Ferrimagnetism is a type of permanent magnetism that happens in solids during which the magnetic fields related to individual atoms spontaneously align themselves, some parallel, or within the same direction (identical to ferromagnetism), et al. generally antiparallel, or paired off in opposite directions ( similar to antiferromagnetism).

Ferrimagnetic Material:

Ferrimagnetism is an idea that was originally proposed to the world by Néel to describe the magnetic ordering phenomena in ferrites, in which Fe ions appear in two different ionic states and hence experience different magnetic moments with mutual antiferromagnetic coupling. The ferromagnet can be considered in a loose analogy as a two-sublattice antiferromagnet with 丨M\[_{A}\]丨≠丨M\[_{B}\]丨. In this context of magnetic properties of the materials, ferrimagnets appear sometimes in the literature under the name uncompensated antiferromagnet.

As a consequence, a net spontaneous magnetization is observed at temperatures below the ordering temperature T\[_{C}\]. different forms of M\[_{S}\](T) curves are found for ferrimagnets depending on the temperature variation of sublattice magnetizations.

The ferrimagnetic effect is observed when the magnetic moments of the domains in the substance are aligned in parallel and antiparallel directions such that they are not equal in numbers. Ferrimagnetic substances or particles are weakly attracted by a magnetic flux as compared to ferromagnetic substances.

The ferrimagnets are also corresponded to antiferromagnets, in that the exchange coupling between adjacent magnetic ions leads to antiparallel alignment of the localized moments. So, entire magnetization occurs because the magnetization of one sublattice is greater than that of the oppositely oriented sublattice.

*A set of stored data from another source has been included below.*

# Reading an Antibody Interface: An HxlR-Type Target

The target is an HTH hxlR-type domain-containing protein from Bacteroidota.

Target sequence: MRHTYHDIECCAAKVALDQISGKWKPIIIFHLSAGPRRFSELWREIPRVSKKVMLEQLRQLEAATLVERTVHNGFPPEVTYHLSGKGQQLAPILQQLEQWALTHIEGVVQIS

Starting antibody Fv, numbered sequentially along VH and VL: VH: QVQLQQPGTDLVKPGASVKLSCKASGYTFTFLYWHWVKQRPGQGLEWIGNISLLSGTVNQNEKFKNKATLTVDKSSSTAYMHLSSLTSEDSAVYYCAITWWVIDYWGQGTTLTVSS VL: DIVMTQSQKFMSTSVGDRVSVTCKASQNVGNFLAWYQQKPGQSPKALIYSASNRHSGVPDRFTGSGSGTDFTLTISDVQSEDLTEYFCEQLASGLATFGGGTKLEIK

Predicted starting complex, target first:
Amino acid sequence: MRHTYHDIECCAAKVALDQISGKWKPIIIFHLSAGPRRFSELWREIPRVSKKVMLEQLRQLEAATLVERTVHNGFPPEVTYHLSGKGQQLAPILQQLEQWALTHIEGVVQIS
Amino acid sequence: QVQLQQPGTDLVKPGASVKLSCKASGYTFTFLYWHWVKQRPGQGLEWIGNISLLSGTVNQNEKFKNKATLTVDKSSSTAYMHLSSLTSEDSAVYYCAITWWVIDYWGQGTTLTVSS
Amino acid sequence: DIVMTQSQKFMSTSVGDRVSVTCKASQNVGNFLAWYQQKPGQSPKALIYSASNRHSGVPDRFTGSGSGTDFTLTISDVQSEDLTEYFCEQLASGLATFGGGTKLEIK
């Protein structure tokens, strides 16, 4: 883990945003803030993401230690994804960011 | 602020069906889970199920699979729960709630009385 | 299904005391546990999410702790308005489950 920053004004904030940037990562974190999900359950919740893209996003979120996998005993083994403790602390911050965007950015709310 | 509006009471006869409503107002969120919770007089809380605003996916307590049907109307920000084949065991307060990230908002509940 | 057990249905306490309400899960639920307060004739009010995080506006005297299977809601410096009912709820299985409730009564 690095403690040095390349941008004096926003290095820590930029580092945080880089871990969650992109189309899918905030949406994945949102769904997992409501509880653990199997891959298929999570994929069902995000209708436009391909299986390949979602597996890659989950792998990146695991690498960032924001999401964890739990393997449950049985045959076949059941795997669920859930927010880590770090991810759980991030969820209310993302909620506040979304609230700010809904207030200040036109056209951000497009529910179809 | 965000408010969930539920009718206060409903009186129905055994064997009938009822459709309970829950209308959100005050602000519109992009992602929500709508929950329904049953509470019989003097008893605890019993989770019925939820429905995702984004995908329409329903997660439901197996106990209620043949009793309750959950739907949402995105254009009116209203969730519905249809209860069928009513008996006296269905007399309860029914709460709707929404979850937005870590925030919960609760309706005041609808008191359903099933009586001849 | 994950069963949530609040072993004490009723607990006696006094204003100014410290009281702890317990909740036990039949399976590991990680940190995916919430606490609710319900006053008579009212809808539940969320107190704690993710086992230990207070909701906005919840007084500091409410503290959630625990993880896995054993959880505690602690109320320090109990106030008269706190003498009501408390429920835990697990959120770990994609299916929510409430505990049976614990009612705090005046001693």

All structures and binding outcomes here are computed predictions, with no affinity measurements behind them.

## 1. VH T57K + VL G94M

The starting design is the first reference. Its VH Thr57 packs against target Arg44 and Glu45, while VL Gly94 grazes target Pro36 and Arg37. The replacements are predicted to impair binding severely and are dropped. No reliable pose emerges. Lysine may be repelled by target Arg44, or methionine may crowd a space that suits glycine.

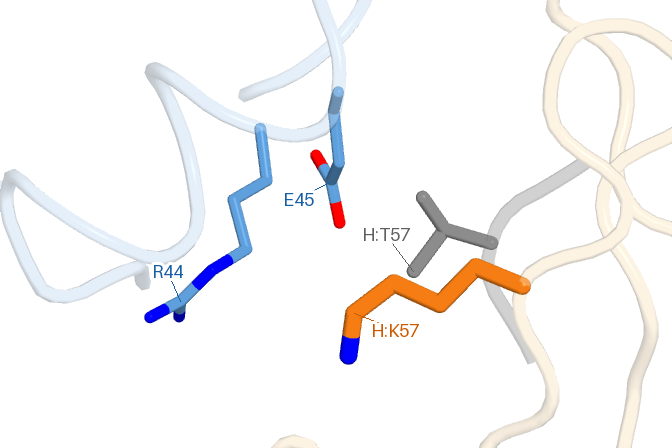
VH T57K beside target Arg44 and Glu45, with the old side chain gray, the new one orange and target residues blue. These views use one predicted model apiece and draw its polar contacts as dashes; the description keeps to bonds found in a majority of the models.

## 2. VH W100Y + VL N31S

The observed ferrimagnetic susceptibility and the magnetization of ferrimagnets can be reproduced using the Weiss molecular theory or Weiss molecular field theory. The localized-moment model applies very well to ferrimagnetic materials since most are ionic solids with largely localized electrons.

Ferrimagnetic Materials:

Ferrimagnetism occurs chiefly in magnetic oxides referred to as ferrites. Natural magnetism is generally observed by lodestones, recorded as early because the 6th century BC is that of ferrite, the mineral magnetite, a compound containing negative oxygen ions O\[^{2-}\] and positive iron ions in two states, iron(II) ions, Fe\[^{2+}\], Fe\[^{3+}\]. The oxygen ions aren't magnetic, but both iron ions are. 

Did You know:

Ferrites are considered to be of high importance in engineering and technology because they possess a spontaneous moment of a magnet below the Curie temperature just an iron, cobalt, Nickel. Because of the very low eddy current losses, ferrites are used as a core of coils in microwave frequency devices and memory core elements. Due to relatively low permeability and flux density compared to iron, ferrites are not suitable for use in the high field and high power applications, such as motors, generators and power transformers, but they can be used in low field and low power applications.